Recent reviews comparing different forms suggest that injectable semaglutide may carry a slightly higher risk of retinal complications, while oral formulations more often trigger blurred vision. These differences remain under study. For sublingual semaglutide, safety data is not yet available.
For many patients, the biggest difference between semaglutide forms comes down to convenience and personal preference. Injections, while highly effective, can be a barrier for people uncomfortable with needles. Oral semaglutide, taken once daily, has opened new opportunities for patients who otherwise might not have considered semaglutide at all. Surveys show that many patients prefer the idea of a pill, even if injections are relatively simple to administer. A sublingual version, if proven effective, could add even more flexibility, though it is still only theoretical at this point.
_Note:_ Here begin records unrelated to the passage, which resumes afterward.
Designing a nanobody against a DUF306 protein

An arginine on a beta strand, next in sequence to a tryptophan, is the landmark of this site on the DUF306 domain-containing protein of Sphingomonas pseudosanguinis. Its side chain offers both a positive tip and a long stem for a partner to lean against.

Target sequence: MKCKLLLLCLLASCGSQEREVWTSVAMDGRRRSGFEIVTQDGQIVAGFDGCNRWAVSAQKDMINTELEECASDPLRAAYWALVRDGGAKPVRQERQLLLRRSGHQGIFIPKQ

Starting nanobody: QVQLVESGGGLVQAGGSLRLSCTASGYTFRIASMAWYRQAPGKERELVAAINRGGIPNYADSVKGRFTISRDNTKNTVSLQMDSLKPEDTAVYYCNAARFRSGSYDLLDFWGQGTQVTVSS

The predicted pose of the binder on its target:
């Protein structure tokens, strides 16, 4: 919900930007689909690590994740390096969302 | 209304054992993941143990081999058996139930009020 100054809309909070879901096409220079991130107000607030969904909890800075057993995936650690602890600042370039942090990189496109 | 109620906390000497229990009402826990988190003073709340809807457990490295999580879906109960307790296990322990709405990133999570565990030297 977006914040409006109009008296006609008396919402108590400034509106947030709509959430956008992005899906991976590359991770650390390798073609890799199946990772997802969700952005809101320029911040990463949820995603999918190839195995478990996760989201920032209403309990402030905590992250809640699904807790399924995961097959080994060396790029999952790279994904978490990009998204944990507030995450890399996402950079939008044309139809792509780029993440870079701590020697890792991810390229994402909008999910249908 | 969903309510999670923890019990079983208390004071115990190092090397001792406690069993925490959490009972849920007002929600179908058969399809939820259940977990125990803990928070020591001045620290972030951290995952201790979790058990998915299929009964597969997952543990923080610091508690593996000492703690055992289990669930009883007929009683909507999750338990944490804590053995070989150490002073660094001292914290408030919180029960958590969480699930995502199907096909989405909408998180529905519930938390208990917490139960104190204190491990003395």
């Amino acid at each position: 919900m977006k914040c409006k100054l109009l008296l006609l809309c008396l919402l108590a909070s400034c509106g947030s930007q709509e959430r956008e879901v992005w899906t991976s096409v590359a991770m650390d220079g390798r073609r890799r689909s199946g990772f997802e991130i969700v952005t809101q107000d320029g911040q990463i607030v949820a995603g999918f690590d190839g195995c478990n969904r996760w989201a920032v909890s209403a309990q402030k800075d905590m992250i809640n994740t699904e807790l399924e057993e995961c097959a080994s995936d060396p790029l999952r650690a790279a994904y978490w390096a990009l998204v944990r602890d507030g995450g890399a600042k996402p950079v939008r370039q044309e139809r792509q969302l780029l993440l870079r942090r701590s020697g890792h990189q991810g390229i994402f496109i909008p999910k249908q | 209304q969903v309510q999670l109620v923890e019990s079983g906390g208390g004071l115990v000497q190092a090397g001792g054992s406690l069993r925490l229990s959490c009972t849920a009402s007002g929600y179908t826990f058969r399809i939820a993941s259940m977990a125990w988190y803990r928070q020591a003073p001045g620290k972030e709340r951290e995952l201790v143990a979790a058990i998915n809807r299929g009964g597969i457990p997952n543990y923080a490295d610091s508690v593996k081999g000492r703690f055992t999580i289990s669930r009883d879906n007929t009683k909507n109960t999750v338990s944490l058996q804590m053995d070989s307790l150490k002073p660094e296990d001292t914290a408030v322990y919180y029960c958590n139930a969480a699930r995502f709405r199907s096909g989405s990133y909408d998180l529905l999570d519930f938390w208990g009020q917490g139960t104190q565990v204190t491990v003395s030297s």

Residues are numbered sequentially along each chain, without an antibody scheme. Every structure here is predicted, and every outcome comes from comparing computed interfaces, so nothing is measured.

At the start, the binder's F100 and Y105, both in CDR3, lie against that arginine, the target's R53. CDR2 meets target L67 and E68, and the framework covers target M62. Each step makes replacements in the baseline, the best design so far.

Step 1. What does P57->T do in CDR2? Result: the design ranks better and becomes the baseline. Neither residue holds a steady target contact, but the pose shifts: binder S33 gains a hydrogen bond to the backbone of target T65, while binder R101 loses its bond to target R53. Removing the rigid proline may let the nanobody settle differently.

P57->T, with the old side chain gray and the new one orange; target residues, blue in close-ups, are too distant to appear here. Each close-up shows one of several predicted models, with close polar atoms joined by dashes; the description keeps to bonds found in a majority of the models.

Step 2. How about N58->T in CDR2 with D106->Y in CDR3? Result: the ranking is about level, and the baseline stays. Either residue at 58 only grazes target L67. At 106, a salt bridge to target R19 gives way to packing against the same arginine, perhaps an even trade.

The evidence is strong and clear. Injectable semaglutide remains the most powerful and reliable option for controlling blood sugar, promoting weight loss, and protecting the heart. Oral semaglutide is a valuable alternative for patients who prefer a non-injectable option and has been validated by high-quality clinical trials, though its effects are slightly less consistent and less dramatic. Sublingual semaglutide is still experimental and has not yet been studied in large, statistically significant clinical trials. Until that evidence emerges, it cannot be considered equal to injections.